======== Data extract

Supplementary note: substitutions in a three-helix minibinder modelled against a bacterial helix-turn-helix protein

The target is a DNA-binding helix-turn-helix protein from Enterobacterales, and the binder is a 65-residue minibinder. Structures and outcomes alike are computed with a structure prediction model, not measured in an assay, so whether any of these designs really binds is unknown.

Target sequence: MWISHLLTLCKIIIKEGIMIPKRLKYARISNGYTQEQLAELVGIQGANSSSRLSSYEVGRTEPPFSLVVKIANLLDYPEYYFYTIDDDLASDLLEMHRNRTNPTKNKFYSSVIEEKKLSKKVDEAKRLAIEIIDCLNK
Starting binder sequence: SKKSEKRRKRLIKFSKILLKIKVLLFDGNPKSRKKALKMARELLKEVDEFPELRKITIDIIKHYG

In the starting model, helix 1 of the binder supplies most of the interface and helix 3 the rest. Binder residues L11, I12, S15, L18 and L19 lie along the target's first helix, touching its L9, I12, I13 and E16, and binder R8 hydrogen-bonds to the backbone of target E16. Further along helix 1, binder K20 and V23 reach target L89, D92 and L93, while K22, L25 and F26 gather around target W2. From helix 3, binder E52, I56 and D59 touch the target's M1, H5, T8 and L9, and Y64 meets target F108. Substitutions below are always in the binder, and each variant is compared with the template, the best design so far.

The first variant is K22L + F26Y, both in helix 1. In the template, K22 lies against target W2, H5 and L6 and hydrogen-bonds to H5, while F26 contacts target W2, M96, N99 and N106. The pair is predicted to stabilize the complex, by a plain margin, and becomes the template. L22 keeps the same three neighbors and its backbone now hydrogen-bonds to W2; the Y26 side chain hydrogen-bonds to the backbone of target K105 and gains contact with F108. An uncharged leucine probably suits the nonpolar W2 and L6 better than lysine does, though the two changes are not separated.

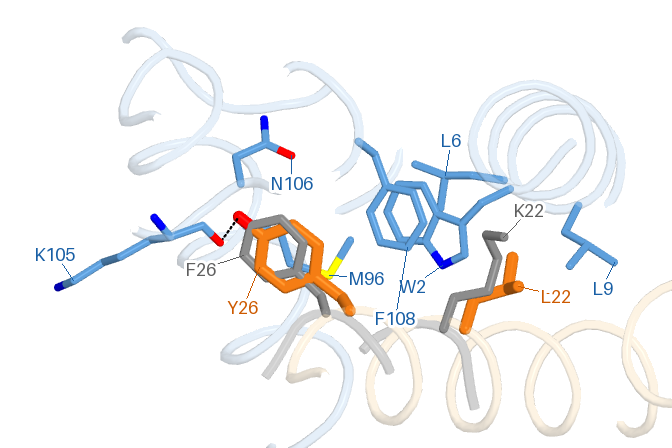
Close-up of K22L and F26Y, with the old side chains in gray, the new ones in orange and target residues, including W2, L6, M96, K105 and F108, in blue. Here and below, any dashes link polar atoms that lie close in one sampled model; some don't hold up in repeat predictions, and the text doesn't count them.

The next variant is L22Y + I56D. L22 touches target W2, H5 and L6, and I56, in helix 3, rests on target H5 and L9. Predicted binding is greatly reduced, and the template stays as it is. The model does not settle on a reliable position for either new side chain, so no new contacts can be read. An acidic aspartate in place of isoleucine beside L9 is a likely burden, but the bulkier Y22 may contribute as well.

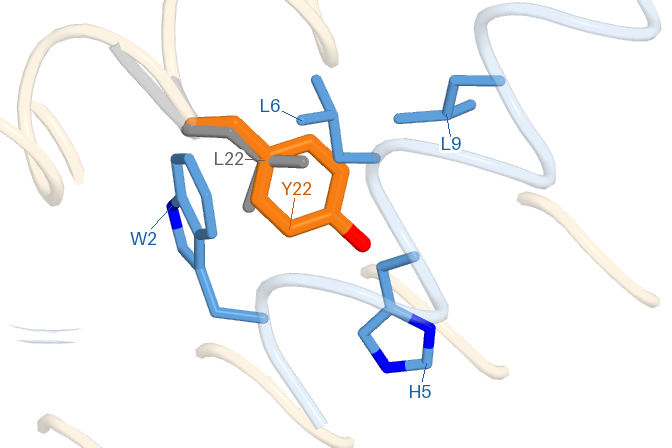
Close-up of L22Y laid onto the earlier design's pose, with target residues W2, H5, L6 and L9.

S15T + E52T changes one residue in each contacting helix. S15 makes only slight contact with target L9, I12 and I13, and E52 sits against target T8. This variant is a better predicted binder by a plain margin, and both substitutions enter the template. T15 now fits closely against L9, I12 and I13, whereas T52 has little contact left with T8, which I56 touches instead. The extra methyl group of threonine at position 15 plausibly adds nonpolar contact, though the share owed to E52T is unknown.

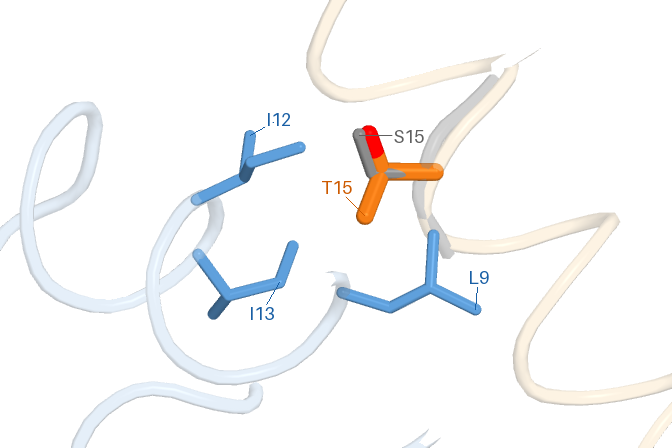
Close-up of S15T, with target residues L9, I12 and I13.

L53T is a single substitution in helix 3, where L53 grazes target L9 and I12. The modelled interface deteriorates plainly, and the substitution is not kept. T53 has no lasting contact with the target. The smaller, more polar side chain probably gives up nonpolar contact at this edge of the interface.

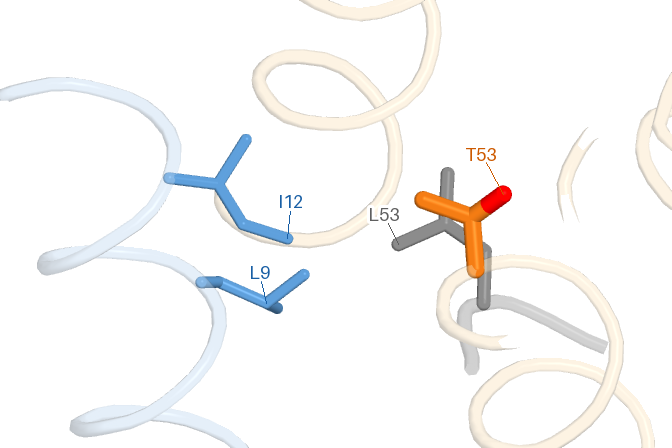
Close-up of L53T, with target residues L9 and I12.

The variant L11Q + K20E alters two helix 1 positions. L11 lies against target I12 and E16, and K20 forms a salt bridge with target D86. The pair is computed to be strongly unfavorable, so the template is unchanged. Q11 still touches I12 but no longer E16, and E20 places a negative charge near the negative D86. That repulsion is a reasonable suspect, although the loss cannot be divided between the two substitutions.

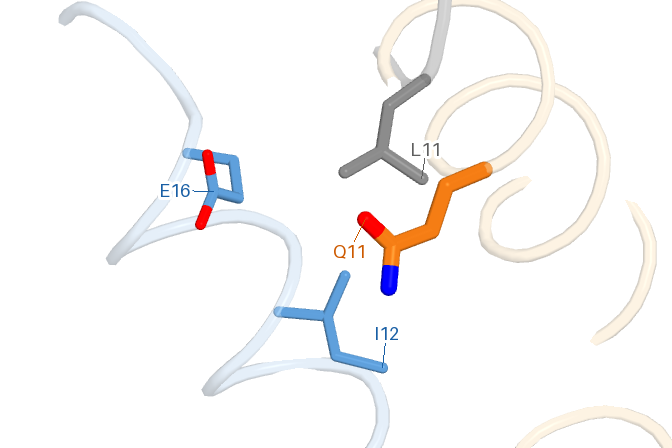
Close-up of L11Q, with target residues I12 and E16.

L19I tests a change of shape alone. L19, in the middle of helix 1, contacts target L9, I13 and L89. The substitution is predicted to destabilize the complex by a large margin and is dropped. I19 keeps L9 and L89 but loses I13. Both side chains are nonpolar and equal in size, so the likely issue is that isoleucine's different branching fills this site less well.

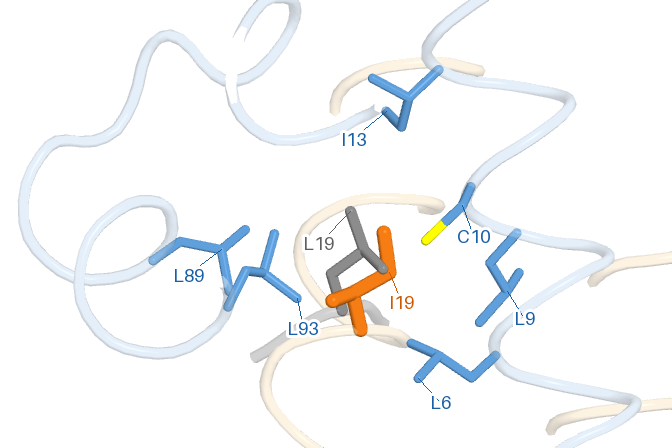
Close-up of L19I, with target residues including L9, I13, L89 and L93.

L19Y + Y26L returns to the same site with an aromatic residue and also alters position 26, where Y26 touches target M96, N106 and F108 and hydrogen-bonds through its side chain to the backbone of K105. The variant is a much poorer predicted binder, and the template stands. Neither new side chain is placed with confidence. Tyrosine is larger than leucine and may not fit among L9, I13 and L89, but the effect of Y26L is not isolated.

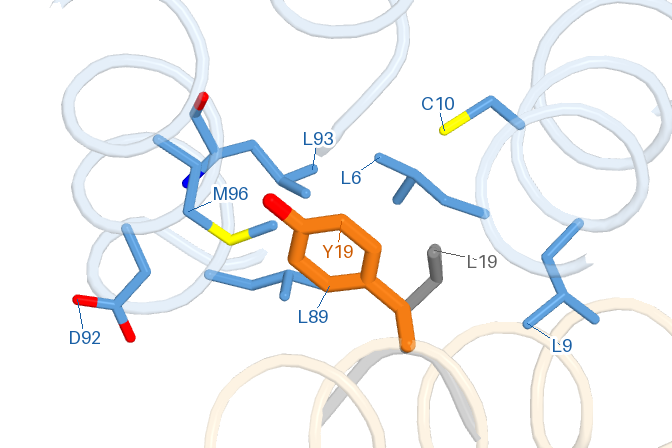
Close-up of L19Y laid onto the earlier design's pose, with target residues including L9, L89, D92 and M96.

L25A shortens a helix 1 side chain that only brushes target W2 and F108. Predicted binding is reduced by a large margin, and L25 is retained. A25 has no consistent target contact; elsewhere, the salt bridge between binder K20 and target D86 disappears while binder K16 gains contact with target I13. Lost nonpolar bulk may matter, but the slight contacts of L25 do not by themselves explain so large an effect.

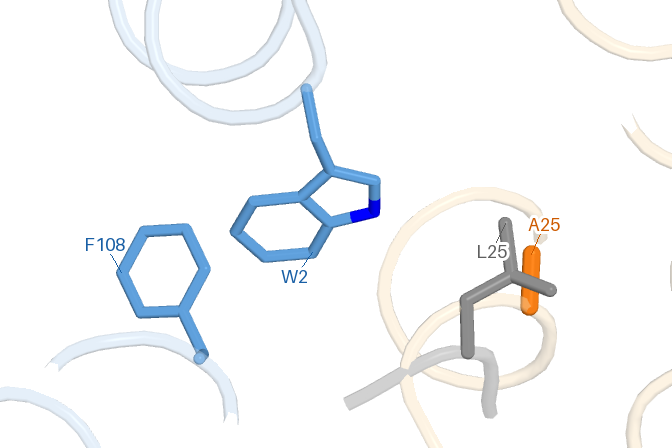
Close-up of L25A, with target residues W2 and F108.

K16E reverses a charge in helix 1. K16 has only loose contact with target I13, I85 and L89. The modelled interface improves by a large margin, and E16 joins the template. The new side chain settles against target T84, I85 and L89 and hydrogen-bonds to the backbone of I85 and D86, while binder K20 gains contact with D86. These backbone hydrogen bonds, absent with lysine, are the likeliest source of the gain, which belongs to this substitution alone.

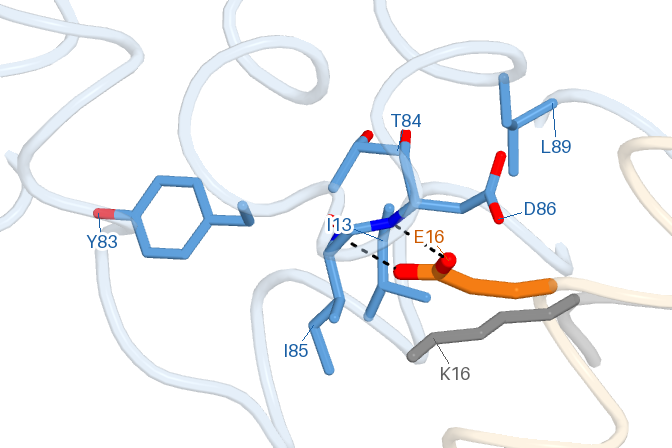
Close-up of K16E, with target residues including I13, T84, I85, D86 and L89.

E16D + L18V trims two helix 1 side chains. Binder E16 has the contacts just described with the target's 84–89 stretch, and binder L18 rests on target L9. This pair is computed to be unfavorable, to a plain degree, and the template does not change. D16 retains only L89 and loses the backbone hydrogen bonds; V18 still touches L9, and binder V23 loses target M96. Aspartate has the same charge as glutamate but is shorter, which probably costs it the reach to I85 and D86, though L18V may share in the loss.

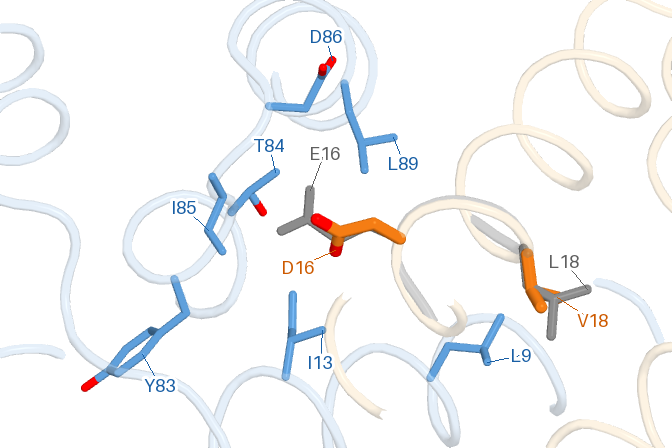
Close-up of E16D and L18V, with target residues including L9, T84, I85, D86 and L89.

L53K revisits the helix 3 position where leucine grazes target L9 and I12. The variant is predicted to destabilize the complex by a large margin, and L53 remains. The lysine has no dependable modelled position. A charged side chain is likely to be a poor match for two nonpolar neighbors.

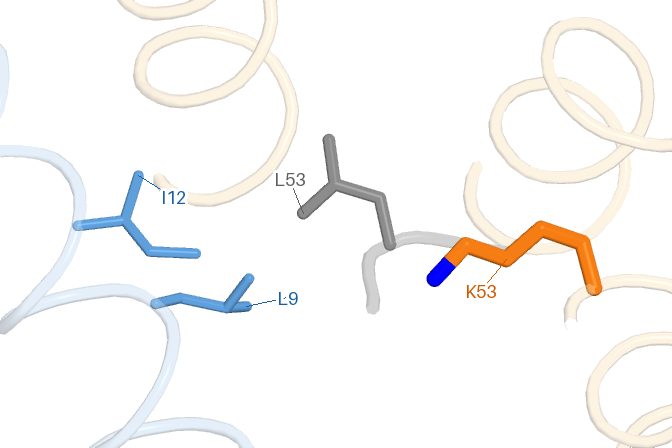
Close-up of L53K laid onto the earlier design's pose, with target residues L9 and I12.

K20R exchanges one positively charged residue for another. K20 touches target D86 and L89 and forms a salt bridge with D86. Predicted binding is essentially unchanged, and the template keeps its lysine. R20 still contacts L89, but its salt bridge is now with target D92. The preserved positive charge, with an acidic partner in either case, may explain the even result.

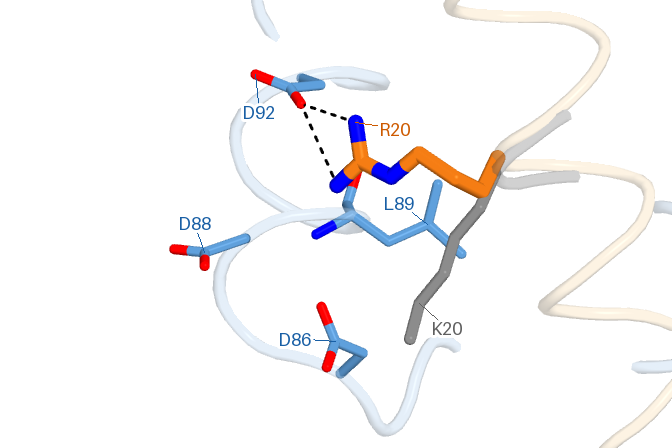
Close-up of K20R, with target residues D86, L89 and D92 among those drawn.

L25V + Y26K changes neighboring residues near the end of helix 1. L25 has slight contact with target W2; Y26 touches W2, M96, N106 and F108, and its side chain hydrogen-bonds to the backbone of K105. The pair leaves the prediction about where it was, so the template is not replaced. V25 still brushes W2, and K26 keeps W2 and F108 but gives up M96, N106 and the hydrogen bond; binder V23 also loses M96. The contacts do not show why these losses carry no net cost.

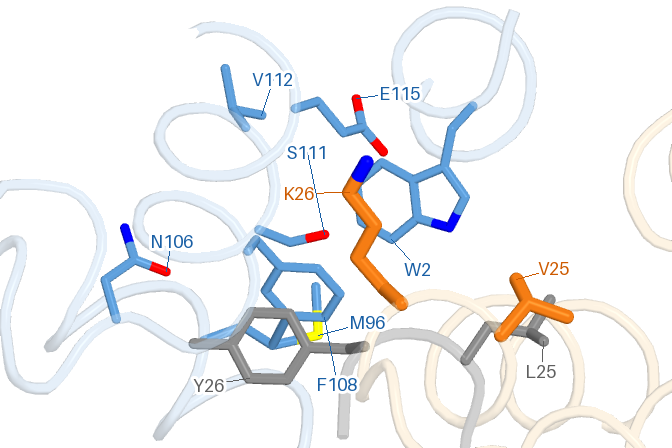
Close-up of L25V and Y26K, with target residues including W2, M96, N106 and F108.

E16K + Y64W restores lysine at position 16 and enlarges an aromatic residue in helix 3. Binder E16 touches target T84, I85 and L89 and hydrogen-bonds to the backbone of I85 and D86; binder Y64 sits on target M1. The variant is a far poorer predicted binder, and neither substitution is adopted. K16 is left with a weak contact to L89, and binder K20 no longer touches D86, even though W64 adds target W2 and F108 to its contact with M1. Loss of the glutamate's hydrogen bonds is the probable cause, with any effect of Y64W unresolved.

================

→ What needs to be done:
Only lines containing "gives" belong in the answer; copy every such line from the records.

→ Exercise result:
L53T is a single substitution in helix 3, where L53 grazes target L9 and I12. The modelled interface deteriorates plainly, and the substitution is not kept. T53 has no lasting contact with the target. The smaller, more polar side chain probably gives up nonpolar contact at this edge of the interface.
L25V + Y26K changes neighboring residues near the end of helix 1. L25 has slight contact with target W2; Y26 touches W2, M96, N106 and F108, and its side chain hydrogen-bonds to the backbone of K105. The pair leaves the prediction about where it was, so the template is not replaced. V25 still brushes W2, and K26 keeps W2 and F108 but gives up M96, N106 and the hydrogen bond; binder V23 also loses M96. The contacts do not show why these losses carry no net cost.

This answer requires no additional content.